財布や化粧ポーチはあって当然ですが、高確率で食料を目にします。

飴ちゃんやグミや干し梅が入っています。

菓子パンも時々発見できます。

非常用食料は、お腹の周りに「脂肪」としてしっかり蓄えられているのに不思議です。

奥の方に裁縫道具もありました。

もちろん、外出先でも自宅でも、裁縫しているところを見たことはありません。

今後もないでしょう。いや、一生に一度くらいは必要になる場面があるかもしれません。

きっとその希少な機会のために裁縫道具はバッグの底で惰眠を貪っているのでしょう。

そのほか、タオル、薬(鎮痛剤やムヒ等の虫刺され薬)、ポイントカードホルダー、ウエットティッシュなどを確認できました。

まだまだ、未確認の物質があると思われます。

 

でも、ボクはボクの妻を、世の中の荷物が多い女性をディスっているわけではありません。彼女らは健気にもボクや家族のために、毎日「安心」を持ち歩いているのだろうと思います。

困ったことが起こらないように、もしもの時は最善が尽くせるように、準備しているのです。その事で多少歩き方がアヒルのようになっても、荷物で筋トレできるくらいの重量になってもバッグを減らすことはありません。

ドラえもんのポケットは四次元に収納されていて問題ないですが、現実はバッグがふくれるだけです。

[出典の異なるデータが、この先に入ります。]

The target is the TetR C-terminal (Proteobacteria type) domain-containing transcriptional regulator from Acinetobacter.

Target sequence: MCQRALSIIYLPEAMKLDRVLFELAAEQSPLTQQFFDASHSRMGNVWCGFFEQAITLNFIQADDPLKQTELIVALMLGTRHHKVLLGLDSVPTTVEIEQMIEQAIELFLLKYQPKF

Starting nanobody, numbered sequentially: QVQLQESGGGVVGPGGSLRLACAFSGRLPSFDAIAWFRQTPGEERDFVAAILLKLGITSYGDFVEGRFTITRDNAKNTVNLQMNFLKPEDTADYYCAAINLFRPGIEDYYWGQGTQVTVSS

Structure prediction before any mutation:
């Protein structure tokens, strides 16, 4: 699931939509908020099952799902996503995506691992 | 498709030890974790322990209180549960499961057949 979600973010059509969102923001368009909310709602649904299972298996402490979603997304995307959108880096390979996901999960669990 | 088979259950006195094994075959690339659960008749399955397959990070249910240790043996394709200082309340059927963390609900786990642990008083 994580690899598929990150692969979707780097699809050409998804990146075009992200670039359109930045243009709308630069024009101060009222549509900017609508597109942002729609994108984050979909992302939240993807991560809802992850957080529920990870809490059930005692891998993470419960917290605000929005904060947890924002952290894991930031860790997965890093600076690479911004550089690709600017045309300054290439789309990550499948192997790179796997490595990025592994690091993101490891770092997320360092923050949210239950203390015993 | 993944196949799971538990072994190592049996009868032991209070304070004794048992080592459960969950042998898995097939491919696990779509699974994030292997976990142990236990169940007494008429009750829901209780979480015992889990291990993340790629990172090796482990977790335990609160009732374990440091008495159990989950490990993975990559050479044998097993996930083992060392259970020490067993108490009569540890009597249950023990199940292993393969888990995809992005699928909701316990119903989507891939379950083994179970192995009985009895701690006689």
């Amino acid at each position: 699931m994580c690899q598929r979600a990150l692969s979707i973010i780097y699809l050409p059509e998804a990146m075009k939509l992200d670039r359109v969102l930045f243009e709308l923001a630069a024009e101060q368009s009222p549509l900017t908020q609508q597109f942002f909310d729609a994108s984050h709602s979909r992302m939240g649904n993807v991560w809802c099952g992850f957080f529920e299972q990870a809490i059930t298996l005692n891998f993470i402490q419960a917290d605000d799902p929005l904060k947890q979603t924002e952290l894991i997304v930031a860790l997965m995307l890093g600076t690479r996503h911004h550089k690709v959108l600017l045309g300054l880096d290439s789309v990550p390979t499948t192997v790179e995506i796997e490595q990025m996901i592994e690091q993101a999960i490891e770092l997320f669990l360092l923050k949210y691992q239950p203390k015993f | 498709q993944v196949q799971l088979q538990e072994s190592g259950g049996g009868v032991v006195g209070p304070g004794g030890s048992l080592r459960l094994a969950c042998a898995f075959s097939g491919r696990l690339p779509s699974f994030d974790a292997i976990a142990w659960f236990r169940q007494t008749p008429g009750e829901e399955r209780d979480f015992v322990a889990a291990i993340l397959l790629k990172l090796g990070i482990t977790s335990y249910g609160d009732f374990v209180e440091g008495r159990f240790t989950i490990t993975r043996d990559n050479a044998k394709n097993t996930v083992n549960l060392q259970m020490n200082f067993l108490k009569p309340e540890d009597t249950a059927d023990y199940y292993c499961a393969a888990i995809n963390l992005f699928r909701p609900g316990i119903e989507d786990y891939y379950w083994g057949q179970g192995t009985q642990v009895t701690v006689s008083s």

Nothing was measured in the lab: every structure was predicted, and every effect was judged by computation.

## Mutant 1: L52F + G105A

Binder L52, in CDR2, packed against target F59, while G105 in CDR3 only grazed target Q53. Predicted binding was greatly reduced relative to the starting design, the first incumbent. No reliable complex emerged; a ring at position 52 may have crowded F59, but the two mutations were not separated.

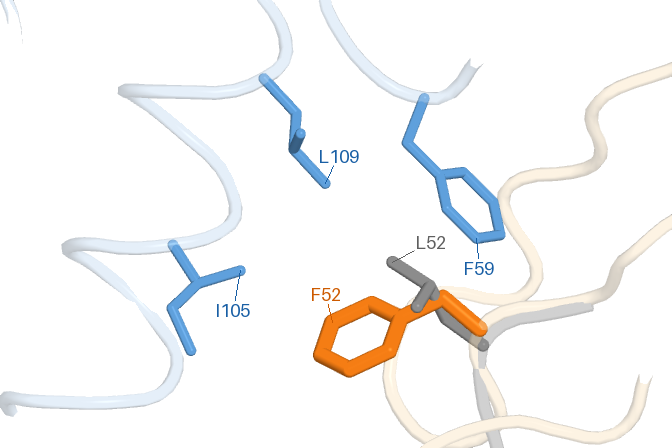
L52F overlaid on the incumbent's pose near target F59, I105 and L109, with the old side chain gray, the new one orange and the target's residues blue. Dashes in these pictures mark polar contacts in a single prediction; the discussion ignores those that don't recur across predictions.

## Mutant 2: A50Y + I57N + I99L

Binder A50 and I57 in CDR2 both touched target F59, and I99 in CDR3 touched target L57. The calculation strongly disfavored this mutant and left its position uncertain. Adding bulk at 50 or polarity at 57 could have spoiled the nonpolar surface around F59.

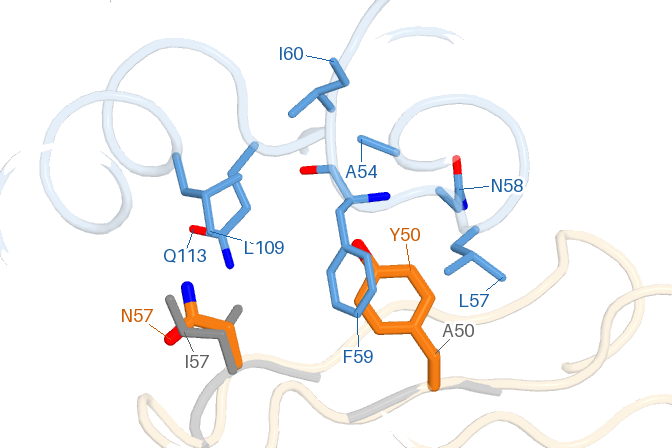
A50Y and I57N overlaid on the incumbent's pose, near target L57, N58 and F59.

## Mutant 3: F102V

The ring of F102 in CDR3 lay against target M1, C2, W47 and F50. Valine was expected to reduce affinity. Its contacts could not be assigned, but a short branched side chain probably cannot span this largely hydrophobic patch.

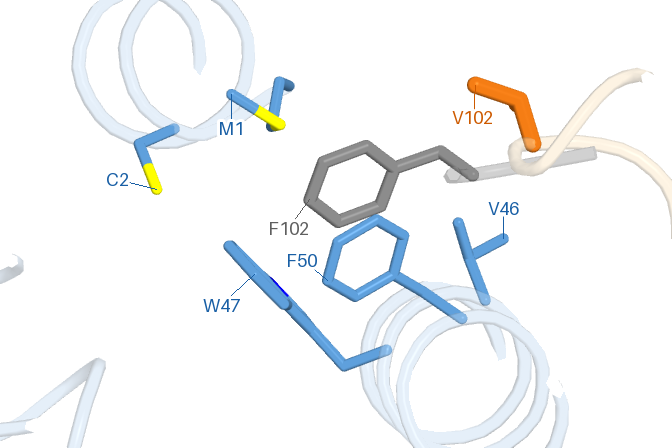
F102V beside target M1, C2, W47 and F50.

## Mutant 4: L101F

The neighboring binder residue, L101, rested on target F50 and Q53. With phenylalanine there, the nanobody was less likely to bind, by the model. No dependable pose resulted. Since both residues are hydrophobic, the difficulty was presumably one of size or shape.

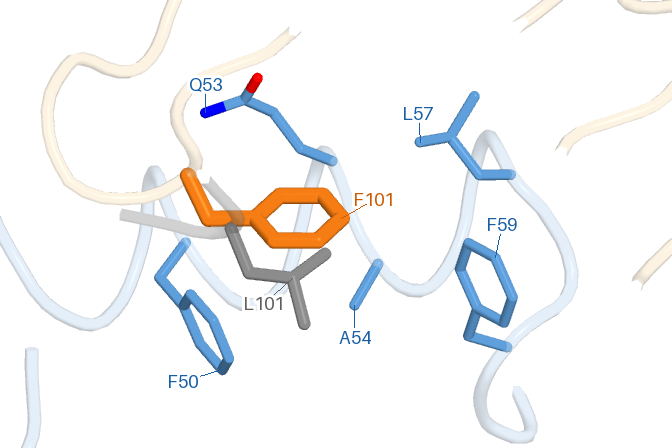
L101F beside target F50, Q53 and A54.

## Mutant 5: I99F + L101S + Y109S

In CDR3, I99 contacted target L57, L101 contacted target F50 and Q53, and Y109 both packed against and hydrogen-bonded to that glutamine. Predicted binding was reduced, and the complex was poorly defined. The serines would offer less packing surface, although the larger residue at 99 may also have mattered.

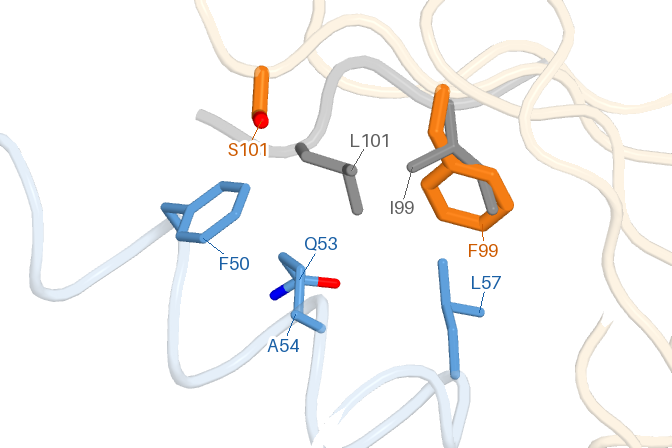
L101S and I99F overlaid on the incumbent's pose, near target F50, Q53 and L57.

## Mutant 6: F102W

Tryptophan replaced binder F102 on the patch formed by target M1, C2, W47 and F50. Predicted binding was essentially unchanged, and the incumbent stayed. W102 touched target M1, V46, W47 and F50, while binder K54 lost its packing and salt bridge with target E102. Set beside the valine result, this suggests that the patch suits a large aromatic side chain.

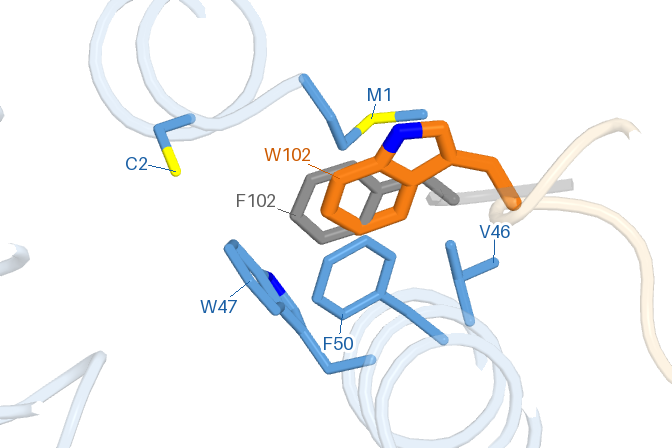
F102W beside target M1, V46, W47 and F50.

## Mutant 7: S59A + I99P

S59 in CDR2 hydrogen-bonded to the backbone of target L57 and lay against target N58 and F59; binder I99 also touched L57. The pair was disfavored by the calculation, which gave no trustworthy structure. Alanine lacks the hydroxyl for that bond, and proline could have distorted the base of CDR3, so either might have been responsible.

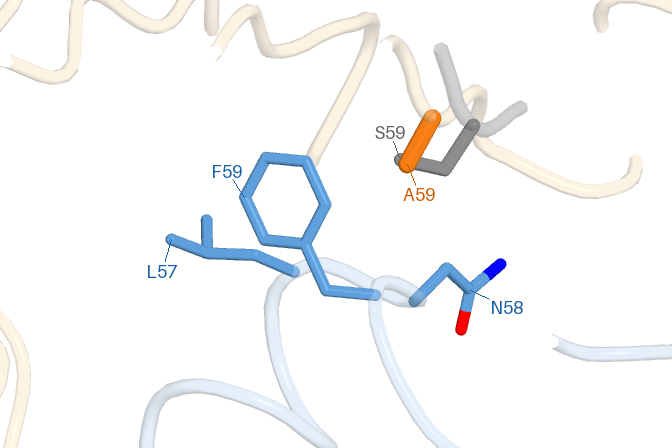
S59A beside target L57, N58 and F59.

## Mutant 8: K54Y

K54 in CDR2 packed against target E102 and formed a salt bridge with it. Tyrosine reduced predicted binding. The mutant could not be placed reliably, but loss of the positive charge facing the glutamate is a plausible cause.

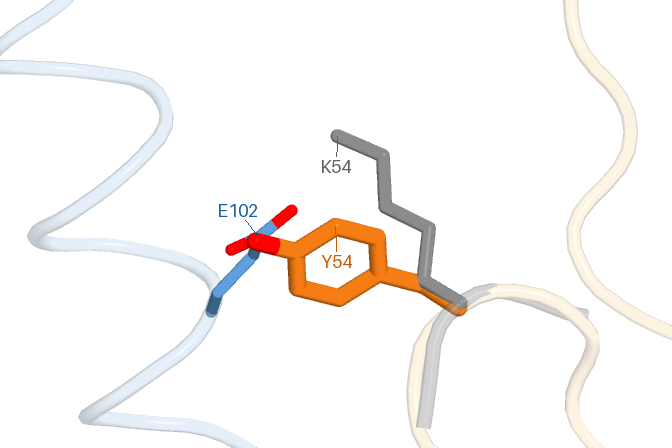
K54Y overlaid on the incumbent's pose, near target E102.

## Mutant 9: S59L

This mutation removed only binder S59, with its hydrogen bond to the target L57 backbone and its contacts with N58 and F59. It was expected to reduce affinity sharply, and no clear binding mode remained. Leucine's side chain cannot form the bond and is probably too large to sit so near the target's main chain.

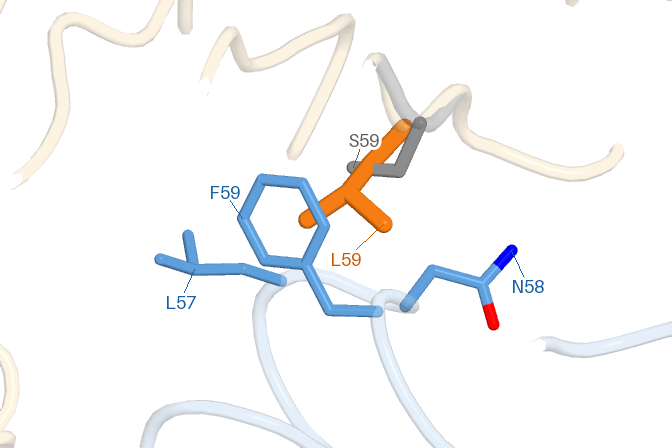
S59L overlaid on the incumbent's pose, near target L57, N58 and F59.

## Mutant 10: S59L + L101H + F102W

ボクが手ぶらで出かけようとすればするほど、彼女は準備します。

途中で熱中症にならないように麦茶が必要だと。

 

人によって幸せのかたちは違うと思います。

安心が幸せだとしたら、持ち物は増えていくでしょう。

安全のために重装備をしたくなります。そんな気持ちを否定できません。

下手な生き方になりますが。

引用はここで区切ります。